Se intensifica el asfixia financiera
La propuesta llega en medio de una ofensiva financiera más amplia por parte de Washington. El Tesoro de EE. UU. confirmó que su operación “Furia Económica” (Economic Fury) está apuntando a las arterias financieras detrás del comercio de petróleo iraní, advirtiendo a las instituciones extranjeras que se enfrentan a sanciones secundarias si continúan facilitando flujos vinculados a Irán. Esta presión se vio amplificada por la confirmación de que una exención temporal que permite la venta de petróleo iraní ya varado en el mar expirará el 19 de abril y "no será renovada", según el Tesoro.

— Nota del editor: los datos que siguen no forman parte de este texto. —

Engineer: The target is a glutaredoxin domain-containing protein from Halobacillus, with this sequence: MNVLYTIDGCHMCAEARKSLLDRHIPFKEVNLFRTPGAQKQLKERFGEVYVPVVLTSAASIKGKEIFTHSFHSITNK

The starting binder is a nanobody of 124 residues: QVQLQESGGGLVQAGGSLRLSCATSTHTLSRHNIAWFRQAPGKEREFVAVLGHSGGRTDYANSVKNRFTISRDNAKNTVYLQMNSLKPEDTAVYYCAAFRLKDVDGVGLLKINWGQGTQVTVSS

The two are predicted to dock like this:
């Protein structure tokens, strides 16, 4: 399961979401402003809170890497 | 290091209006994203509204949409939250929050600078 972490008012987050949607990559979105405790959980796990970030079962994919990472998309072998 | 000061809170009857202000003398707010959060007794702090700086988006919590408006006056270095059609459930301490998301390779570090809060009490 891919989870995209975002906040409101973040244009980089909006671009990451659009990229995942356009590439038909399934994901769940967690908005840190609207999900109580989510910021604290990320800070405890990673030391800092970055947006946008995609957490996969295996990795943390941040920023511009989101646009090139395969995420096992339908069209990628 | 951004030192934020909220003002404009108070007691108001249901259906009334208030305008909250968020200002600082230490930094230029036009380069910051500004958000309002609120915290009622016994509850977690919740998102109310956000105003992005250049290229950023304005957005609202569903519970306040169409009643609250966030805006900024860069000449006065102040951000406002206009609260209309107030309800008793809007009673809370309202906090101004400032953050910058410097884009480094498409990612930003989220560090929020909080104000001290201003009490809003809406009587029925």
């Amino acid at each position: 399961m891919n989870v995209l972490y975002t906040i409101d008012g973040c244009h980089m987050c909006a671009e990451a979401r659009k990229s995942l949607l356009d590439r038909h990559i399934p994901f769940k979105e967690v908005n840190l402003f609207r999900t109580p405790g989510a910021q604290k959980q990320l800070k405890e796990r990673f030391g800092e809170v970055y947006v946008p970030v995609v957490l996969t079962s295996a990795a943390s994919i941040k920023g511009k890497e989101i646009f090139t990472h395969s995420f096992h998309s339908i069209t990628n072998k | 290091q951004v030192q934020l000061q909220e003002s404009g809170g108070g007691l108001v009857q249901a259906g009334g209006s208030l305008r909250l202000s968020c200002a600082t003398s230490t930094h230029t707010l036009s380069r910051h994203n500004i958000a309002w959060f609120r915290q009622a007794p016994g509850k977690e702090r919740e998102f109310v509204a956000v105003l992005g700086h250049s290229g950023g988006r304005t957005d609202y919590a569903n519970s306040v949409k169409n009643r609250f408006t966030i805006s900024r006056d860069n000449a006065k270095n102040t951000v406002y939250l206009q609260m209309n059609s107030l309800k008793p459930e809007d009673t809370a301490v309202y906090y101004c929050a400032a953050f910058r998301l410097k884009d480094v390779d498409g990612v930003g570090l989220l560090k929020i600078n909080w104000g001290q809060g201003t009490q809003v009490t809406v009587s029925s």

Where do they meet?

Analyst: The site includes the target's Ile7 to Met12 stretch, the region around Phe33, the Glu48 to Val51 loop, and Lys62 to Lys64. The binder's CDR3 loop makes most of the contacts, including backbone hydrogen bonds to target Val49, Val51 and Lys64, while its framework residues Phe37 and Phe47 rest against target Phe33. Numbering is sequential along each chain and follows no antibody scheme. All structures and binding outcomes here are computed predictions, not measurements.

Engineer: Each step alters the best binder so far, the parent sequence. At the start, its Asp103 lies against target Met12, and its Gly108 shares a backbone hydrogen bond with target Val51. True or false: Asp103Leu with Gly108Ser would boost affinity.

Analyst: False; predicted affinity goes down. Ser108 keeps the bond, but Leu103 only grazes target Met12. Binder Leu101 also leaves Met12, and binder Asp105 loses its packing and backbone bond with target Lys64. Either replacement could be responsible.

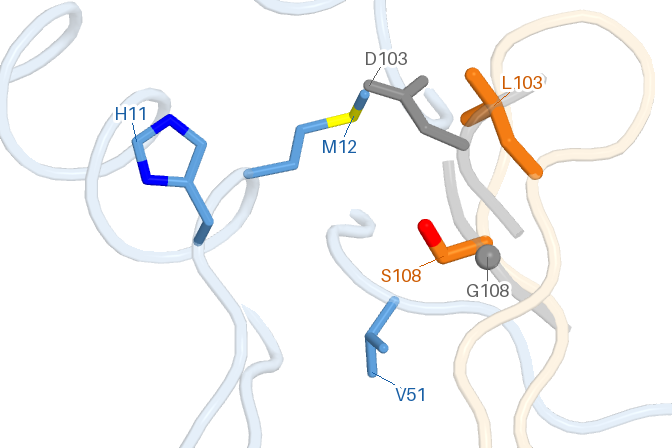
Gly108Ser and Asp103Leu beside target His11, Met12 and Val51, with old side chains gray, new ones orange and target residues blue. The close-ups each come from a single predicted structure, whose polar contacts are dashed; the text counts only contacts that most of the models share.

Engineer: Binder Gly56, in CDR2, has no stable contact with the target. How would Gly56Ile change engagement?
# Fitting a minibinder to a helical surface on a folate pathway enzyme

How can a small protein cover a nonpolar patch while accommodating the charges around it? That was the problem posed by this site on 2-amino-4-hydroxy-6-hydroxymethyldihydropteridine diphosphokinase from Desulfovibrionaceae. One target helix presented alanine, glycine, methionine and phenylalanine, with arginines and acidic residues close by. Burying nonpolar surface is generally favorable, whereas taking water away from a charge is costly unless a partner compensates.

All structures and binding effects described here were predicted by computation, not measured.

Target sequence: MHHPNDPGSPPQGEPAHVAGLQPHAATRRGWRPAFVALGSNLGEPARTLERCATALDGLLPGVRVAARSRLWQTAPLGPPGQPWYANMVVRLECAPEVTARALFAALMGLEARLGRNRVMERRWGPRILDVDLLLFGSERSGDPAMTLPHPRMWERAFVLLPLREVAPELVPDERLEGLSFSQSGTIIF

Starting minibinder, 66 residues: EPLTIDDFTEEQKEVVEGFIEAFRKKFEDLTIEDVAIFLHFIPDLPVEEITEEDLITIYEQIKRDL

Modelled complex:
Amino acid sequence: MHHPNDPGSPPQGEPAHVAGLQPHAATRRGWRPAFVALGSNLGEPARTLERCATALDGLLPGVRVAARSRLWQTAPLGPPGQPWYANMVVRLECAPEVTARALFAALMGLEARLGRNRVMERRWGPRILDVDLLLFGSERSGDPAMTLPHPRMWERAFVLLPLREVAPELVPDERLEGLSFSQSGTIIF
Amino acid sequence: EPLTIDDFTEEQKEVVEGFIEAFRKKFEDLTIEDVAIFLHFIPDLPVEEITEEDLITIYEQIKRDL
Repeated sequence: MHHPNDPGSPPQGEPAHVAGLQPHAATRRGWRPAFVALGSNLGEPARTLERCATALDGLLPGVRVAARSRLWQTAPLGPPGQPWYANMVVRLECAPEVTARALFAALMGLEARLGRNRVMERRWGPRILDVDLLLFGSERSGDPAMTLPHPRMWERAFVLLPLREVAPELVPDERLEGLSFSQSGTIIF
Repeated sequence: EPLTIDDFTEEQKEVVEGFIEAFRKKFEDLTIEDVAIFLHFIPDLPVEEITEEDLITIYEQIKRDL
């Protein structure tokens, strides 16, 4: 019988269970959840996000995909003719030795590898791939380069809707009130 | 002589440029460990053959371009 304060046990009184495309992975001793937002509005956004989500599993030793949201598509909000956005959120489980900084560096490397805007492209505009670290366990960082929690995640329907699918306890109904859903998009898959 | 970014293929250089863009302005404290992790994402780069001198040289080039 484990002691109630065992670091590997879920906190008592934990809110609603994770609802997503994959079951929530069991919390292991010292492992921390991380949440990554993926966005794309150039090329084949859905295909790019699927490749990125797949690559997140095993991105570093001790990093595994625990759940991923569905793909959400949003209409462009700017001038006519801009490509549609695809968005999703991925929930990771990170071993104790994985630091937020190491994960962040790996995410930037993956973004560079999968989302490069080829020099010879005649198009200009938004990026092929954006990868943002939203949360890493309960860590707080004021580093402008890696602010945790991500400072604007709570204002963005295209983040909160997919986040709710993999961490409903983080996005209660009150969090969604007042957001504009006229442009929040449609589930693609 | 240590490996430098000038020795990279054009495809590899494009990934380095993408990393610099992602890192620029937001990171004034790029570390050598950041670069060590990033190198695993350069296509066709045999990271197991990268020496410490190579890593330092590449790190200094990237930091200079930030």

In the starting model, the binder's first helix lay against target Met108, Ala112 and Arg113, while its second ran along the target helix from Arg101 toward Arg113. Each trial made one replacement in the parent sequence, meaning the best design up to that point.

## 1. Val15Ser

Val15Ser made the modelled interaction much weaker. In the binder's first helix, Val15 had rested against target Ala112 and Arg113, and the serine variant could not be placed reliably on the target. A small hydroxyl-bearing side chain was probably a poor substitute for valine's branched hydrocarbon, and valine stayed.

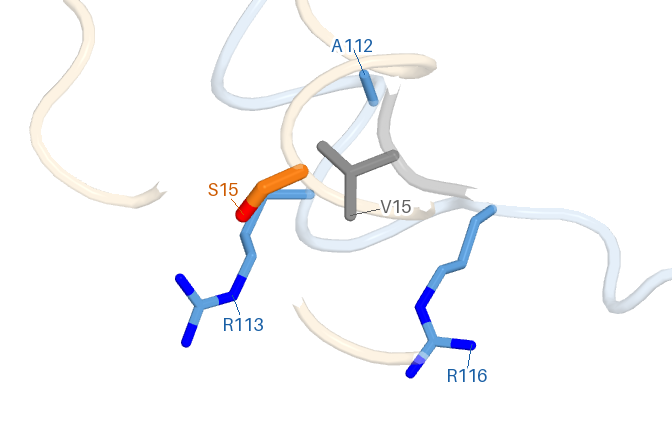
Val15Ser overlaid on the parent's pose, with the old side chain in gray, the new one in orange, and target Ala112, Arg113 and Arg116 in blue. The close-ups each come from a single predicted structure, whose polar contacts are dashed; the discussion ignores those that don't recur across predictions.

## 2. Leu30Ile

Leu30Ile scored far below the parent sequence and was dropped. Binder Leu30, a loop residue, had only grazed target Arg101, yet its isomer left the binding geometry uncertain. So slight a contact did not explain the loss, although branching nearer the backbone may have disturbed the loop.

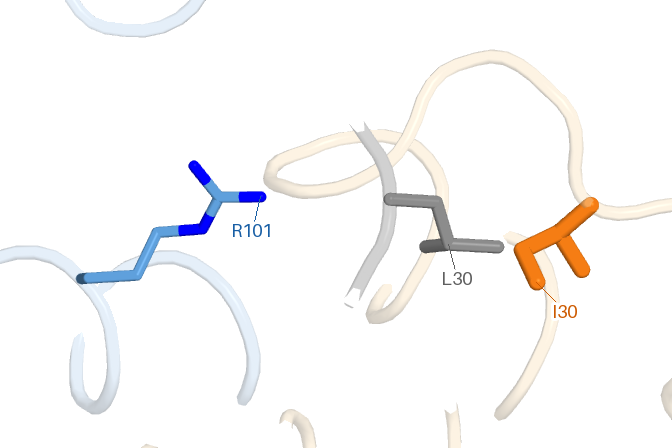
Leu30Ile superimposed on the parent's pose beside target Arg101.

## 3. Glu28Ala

Esto crea una batalla de dos frentes para Teherán: un bloqueo físico en el mar y un bloqueo financiero sobre sus ingresos. Incluso si los petroleros de la "flota oscura" pueden ocultar sus orígenes utilizando señales AIS falsificadas y transferencias de barco a barco, los ingresos de esas ventas deben aterrizar en un banco. Washington ahora apunta directamente a esos bancos.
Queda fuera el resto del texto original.